Thursday, March 25, 2010

Ada Lovelace

It's Ada Lovelace day! Or rather, it was yesterday, but I was stuck on a mandatory (and pointless) course so couldn't write anything about it. It was sunny outside, too.

Anyway, Ada Lovelace was a daughter of Lord Byron who is credited with writing the world's first computer program: she designed an algorithm to enable Charles Babbage's Analytical Engine to compute Bernoulli numbers. It's unfortunate that Babbage was unable to ever build the machine, but he was obviously very impressed with Lovelace, who he called The Enchantress of Numbers. And rightly so: she was a skilled mathematician and had enviable foresight about the future of computing. The (now pretty much defunct) programming language Ada was named after her.

While she is generally considered to be the originator of the computer program, I think her achievement goes much further than that. She invented the abstraction as software engineers think of it: in her case a systematic way of thinking that distinguishes what a computer is from what it does. The importance of abstraction in computing cannot be overstated. The reason computers can do such amazing things is that we know how to handle their complexity. This is done by heaping abstractions on top of each other, so we don't have to deal with the complexity of the levels below. Operating systems, drivers, programming languages, middleware, network protocols, meta languages, business logic, ontologies, business interaction protocols....

While computer programs are still the way we make computers do things to this day, it's for the concept of abstraction and how they make computer science possible, powerful and above all intersting that I celebrate the life of Augustus Ada King, Countess of Lovelace.

Ada Lovelace day is also about celebrating geek chick heroes. I have several.

Anyone who knows me will know I have always been in awe of Marie Curie. Not only the first woman to win a Nobel prize, but the first person of either sex to win two.

Rosalind Franklin
, whose work was crucial to the discovery of the structure of DNA by Watson and Crick, but who (outrageously) didn't share the prize.

Fran Allen, who was the first woman to receive the Turing Award, which is sorta kinda like the Turing of computer science. She also (topically) won the Ada Lovelace award in 2002.

The women of Bletchley Park. Read about their genius and importance here.

But while I'm on the subject, I can't limit myself to geek heroes. I'm also going to cite:

Ayaan Hirsi Ali. I'm not going to say anything about her here because I want you to read about her.

Ophelia Benson, brilliant and awesomely beligerant philosopher.

Rebecca Watson, Skepchic founder and the queen of irreverance.
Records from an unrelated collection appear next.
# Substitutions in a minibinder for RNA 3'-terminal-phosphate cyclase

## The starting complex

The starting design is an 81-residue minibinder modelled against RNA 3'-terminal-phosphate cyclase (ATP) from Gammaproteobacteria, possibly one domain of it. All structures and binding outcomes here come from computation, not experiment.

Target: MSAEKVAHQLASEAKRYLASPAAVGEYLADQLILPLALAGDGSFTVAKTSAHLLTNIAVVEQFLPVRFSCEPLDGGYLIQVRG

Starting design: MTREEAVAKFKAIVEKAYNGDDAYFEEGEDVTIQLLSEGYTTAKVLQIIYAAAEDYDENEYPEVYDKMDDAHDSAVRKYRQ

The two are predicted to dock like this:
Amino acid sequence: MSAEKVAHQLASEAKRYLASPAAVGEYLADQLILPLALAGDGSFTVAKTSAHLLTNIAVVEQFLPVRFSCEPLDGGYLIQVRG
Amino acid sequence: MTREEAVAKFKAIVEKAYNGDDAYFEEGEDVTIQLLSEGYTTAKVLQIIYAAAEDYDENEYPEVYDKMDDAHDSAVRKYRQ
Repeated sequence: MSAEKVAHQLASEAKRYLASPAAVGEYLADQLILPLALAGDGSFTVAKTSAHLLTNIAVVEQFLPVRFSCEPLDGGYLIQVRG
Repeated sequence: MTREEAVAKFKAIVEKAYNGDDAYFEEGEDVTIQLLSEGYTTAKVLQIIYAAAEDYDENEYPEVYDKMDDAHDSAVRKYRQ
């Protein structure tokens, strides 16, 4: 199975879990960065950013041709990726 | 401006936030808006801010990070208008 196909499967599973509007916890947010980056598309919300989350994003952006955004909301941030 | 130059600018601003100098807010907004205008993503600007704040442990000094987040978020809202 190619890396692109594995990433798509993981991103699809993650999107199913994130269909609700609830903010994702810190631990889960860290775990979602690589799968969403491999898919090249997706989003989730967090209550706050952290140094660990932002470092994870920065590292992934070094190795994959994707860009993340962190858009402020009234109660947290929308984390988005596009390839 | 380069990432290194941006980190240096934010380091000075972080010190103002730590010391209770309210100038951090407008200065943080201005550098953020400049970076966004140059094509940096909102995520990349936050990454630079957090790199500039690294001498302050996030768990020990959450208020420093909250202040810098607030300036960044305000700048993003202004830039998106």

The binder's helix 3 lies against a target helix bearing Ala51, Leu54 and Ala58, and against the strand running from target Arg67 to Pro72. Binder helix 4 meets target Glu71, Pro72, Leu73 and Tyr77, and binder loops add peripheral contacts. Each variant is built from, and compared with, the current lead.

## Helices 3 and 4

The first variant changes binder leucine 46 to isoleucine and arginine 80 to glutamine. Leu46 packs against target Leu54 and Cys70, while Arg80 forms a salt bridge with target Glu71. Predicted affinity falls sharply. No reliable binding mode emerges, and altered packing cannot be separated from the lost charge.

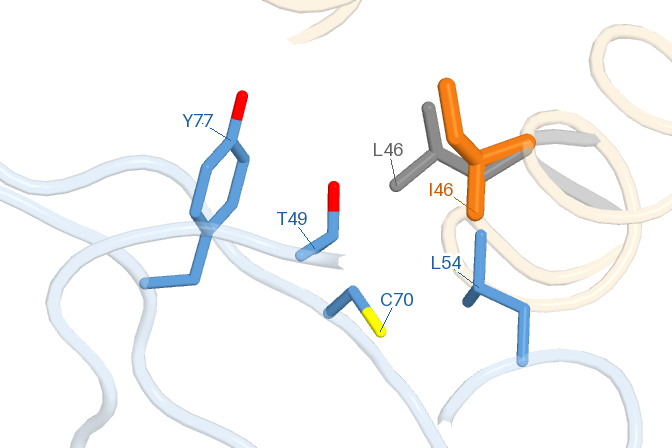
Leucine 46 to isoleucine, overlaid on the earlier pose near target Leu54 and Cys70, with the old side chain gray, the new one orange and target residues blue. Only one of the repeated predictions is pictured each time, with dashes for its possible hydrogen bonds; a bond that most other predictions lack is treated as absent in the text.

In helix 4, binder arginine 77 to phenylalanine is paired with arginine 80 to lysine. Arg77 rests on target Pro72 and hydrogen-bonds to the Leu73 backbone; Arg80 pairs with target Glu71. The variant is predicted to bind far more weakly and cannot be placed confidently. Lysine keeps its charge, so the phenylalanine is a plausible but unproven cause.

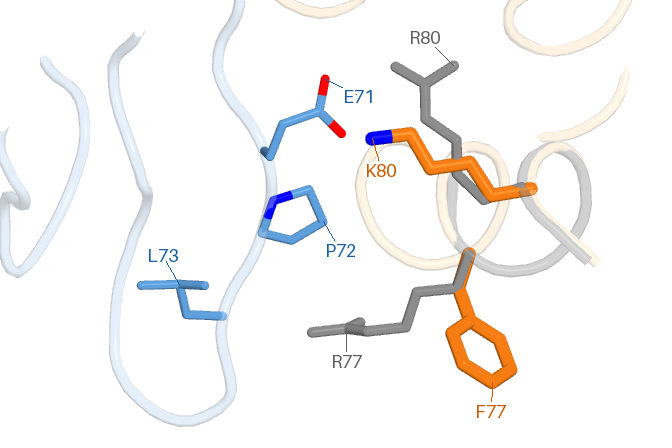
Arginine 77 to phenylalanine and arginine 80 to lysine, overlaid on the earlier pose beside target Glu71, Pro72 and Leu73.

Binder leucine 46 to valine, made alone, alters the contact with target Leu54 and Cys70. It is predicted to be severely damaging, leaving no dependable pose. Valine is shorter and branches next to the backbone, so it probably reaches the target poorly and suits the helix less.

Please understand that I don't use the word 'hero' lightly. Most people I know either bandy the word around meaninglessly or claim they have no heroes. I don't understand people of the latter sort.

I consider heroes as people who I admire and who surprise me. People who do things I probably can't....but might possibly be able to. People who overcome odds that I can barely understand.... People who keep out-thinking me. Yeah, these people are my heroes.